As a result, the document continues, "Portugal now occupies 7th place in the “ranking” of attractiveness (...) of European countries for FDI (in 2022 it was 6th)."

According to the study, "this result was strongly influenced by slow economic growth, persistently high inflation, high energy prices and national political instability."

Portugal fell to seventh as it was overtaken by Poland, which in 2023 won more investment from the United States, the study notes.

The EY Attractiveness Survey Portugal assesses foreign investors' perception of the country's attractiveness as an FDI destination, which is defined in this analysis as a combination of image, investor confidence and perception of a country or region's ability to offer the most competitive benefits for FDI, the document states.

"The panel of participants in the EY Attractiveness Survey Portugal is made up of decision-makers from all backgrounds, based on their opinions and experiences of Europe: Western Europe (54%), North America (19%), Northern Europe (17%), Asia (7%) and Brazil (3%)," with 63% of the 200 investors surveyed having operations in Portugal, says EY.

The area of software & IT services continues to lead FDI projects, "in a sign of the attractiveness of the digital economy for Portugal, which between 2021 and 2023 was the 4th European country to attract the largest number of FDI projects (244) in this field."
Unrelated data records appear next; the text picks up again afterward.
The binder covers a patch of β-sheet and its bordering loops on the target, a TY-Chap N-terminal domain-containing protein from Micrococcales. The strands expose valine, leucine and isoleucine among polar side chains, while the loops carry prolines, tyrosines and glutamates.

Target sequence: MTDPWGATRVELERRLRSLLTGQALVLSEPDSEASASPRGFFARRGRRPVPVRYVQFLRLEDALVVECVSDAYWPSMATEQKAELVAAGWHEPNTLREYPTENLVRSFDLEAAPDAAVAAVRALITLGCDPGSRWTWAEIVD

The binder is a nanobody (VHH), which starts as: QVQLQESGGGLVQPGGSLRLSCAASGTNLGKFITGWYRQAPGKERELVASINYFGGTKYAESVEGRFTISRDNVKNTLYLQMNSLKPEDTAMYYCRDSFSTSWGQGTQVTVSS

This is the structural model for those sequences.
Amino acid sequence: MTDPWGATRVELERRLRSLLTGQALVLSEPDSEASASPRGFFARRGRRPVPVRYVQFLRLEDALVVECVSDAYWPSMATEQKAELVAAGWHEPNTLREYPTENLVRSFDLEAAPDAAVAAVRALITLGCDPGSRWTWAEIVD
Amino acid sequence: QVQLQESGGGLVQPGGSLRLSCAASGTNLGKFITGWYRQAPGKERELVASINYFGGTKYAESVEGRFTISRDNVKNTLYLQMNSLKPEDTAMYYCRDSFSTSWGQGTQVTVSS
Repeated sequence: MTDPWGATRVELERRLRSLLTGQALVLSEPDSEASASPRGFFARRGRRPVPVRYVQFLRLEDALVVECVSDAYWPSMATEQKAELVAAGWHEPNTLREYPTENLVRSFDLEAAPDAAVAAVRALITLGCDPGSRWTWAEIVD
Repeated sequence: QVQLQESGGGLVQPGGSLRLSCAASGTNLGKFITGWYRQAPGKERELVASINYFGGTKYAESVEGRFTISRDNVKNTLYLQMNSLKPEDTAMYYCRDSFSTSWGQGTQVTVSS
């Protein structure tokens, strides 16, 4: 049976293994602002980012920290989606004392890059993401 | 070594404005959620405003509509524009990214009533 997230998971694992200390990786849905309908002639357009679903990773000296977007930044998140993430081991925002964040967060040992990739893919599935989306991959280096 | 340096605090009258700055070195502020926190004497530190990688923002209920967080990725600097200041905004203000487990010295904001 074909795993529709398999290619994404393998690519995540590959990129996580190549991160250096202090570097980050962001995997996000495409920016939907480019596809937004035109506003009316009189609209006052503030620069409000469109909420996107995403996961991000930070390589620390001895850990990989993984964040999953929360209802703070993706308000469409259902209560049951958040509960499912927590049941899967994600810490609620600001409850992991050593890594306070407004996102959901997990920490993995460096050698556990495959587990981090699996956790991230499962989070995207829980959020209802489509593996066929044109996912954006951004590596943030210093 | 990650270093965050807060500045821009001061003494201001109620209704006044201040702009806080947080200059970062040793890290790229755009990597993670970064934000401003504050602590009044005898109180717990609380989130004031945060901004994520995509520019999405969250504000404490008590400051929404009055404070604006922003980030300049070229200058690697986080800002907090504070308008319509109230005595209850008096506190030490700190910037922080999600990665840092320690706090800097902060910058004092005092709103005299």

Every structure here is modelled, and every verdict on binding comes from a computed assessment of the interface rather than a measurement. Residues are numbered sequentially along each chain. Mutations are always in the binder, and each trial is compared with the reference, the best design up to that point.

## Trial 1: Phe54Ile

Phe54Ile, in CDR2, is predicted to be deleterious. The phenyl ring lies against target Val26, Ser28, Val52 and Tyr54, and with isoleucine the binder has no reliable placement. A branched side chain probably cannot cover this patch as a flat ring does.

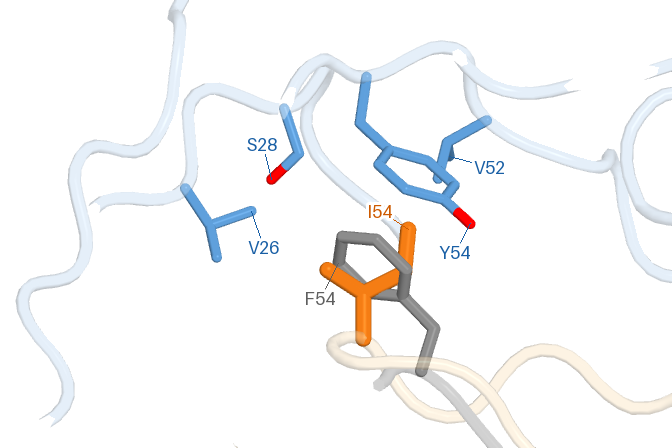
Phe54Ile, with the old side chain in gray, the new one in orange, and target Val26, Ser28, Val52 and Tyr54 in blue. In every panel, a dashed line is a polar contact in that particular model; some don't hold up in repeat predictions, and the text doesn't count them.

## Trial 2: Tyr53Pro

Another of the study's conclusions is that business services and professional services, "whose growth more than quadrupled compared to 2022, are at the forefront of FDI in Portugal."

Overall, according to the survey, the country "remains attractive for FDI, with 84% of the investors surveyed saying they have plans to establish or expand operations in the country in 2025, an indicator above the European average of 72%." 

Around 77% of those surveyed "anticipate Portugal's attractiveness for FDI to improve over the next three years, a much higher figure than the 49% recorded in 2021," the study also points out.

"Despite the reduction in the number of FDI projects in 2023, Portugal continues to establish itself as a stable and very attractive investment destination," the study quotes Miguel Farinha, country manager partner of the EY Portuguese cluster, as saying. "The fact that it remains in the Top 10 of European countries most trusted by foreign investors is a clear sign of the country's progressive growth, which stands out internationally for the qualifications of its workforce and for being at the forefront of innovation, technological development and environmental sustainability."

The US, France and Germany are the three countries whose businesses invest the most in Portugal. 

"These countries account for more than 40% of FDI projects in Portugal, with the software & IT services sector accounting for the majority of investment, with 40 projects coming from these countries," the study says. 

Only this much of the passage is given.